* TASK OBJECTIVE: Determine how many lines below include the string "helix". Reply with the number only.

+++++

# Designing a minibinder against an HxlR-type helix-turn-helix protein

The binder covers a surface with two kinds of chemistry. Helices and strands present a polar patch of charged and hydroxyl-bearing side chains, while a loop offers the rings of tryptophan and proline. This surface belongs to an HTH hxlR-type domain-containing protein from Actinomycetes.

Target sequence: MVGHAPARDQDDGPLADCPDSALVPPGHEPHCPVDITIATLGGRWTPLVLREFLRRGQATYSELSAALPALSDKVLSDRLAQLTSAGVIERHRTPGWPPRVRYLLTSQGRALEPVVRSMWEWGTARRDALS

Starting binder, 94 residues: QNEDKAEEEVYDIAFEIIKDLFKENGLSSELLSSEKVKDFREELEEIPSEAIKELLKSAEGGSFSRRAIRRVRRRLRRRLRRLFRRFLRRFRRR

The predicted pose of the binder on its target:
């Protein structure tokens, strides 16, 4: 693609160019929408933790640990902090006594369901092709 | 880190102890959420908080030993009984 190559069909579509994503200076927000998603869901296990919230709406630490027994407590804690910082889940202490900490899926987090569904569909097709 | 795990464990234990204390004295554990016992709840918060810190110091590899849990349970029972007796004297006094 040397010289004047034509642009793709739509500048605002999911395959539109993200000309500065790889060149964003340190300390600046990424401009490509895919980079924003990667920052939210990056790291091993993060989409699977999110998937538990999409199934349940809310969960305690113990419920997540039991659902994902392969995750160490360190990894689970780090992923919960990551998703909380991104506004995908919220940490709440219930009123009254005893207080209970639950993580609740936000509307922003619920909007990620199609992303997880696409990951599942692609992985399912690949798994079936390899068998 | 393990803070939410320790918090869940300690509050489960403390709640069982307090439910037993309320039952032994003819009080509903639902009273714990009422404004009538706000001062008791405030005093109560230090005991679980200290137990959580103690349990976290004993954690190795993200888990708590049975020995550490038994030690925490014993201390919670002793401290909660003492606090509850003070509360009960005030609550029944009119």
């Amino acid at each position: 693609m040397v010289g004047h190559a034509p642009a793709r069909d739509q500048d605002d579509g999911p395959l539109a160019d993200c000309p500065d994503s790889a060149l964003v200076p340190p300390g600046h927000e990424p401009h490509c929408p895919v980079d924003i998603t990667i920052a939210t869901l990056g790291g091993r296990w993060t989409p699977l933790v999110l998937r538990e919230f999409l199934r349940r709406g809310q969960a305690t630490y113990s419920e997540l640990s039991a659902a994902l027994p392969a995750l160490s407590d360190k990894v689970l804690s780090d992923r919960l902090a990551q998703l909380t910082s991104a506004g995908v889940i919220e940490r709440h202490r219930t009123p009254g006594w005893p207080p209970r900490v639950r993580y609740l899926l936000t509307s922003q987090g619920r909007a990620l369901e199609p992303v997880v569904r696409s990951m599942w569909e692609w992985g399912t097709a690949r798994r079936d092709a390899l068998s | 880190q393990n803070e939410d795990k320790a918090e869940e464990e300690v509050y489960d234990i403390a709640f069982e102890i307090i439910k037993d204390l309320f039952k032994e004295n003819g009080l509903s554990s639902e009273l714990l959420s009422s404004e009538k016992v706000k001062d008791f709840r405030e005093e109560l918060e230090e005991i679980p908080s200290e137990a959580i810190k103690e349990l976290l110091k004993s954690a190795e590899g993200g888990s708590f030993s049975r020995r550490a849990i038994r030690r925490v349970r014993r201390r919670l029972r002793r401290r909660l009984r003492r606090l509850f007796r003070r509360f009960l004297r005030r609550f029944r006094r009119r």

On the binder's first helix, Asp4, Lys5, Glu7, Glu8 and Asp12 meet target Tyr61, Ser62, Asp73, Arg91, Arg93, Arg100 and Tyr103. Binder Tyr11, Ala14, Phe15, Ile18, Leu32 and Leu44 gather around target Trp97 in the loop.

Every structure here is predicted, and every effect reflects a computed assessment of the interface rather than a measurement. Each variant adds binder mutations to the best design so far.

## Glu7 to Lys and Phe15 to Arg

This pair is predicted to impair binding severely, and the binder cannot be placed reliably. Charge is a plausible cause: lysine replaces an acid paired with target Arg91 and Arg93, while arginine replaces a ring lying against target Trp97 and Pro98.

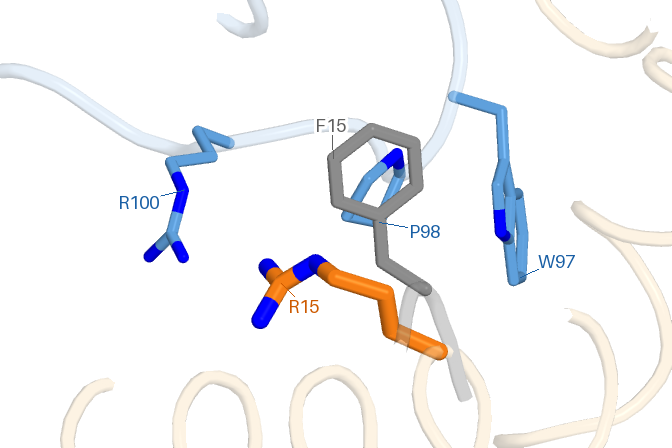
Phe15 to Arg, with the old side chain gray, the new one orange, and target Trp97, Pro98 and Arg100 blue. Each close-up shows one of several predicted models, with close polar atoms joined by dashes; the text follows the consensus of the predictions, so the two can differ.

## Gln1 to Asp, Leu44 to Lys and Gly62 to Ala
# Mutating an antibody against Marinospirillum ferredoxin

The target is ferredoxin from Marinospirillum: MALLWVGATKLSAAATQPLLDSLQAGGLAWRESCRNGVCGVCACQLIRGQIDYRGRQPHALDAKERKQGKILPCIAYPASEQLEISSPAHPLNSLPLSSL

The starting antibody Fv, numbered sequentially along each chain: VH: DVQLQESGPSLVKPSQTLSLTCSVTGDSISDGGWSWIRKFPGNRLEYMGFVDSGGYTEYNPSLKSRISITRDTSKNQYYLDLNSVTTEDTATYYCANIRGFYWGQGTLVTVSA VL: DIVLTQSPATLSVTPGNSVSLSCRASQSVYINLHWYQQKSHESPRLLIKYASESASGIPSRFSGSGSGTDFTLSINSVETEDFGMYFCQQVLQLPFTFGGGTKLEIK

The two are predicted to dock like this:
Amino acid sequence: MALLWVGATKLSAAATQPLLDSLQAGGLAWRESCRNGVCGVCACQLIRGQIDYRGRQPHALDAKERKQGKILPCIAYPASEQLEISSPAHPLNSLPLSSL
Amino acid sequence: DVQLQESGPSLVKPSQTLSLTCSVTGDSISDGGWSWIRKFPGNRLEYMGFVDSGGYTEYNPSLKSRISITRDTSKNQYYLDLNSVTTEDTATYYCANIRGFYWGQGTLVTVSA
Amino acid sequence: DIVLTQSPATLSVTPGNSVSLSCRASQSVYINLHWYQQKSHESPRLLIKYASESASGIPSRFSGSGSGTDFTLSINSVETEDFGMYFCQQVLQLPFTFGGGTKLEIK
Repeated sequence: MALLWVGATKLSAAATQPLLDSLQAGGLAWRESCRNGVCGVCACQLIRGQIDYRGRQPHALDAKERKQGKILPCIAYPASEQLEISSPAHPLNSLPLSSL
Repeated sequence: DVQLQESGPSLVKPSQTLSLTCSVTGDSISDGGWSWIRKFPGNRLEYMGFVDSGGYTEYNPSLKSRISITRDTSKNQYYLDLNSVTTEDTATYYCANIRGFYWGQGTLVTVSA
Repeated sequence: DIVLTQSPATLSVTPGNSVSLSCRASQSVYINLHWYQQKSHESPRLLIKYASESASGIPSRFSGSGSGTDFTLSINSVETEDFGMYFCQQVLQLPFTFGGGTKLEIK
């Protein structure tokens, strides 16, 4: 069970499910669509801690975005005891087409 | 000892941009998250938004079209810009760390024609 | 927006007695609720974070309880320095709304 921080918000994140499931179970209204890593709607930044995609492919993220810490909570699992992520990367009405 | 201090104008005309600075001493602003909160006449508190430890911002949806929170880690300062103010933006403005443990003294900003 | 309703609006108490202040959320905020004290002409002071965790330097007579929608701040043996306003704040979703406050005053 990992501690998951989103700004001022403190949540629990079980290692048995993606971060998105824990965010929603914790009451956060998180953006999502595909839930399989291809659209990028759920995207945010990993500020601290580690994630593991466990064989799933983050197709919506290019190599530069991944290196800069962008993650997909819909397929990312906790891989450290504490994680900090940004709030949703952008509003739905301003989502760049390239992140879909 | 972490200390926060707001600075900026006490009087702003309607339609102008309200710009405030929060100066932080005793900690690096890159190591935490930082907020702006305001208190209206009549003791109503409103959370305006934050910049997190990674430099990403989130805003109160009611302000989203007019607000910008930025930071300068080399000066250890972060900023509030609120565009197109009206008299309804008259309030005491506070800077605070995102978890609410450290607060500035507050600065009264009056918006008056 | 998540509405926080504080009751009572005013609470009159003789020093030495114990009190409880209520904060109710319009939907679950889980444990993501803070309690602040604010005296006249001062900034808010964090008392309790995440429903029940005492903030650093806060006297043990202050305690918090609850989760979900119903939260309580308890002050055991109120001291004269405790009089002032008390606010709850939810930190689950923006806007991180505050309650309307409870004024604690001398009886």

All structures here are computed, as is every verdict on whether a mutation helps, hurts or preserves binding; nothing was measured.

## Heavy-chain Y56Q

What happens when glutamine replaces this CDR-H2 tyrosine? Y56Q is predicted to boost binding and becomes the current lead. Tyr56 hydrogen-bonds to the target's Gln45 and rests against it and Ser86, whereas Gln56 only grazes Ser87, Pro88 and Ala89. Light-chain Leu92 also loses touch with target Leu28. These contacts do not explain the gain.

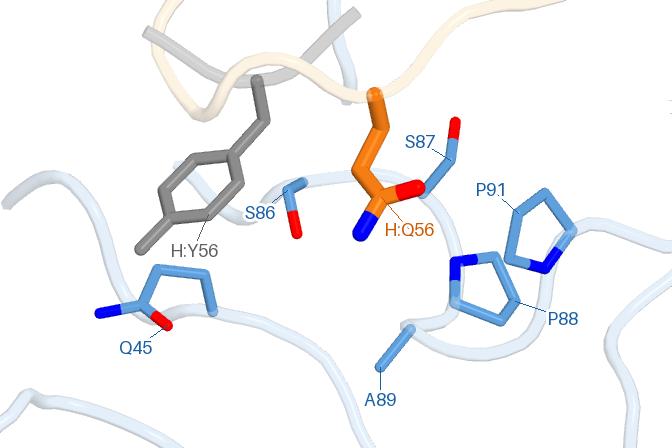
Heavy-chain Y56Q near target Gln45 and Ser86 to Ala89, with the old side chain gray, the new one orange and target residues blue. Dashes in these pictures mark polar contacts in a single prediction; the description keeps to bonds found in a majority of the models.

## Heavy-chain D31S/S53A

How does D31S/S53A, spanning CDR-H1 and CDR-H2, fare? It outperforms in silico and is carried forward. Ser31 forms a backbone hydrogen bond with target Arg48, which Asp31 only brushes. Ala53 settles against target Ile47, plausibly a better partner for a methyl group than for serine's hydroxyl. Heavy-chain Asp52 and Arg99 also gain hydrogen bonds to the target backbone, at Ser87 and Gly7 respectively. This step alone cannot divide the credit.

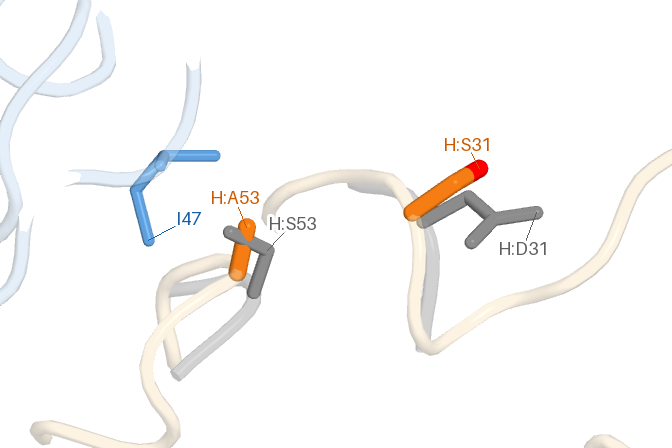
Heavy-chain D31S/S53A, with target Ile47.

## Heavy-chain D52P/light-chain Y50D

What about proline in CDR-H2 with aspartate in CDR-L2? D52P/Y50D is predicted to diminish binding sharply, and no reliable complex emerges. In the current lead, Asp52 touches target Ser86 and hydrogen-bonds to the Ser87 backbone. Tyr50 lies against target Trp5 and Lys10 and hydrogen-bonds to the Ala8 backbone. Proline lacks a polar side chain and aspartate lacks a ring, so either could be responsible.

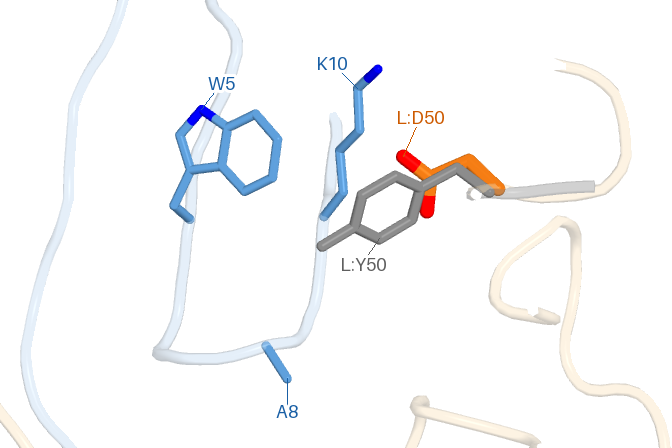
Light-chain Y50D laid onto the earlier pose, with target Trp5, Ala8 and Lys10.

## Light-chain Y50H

+++++

* EXERCISE ANSWER: 2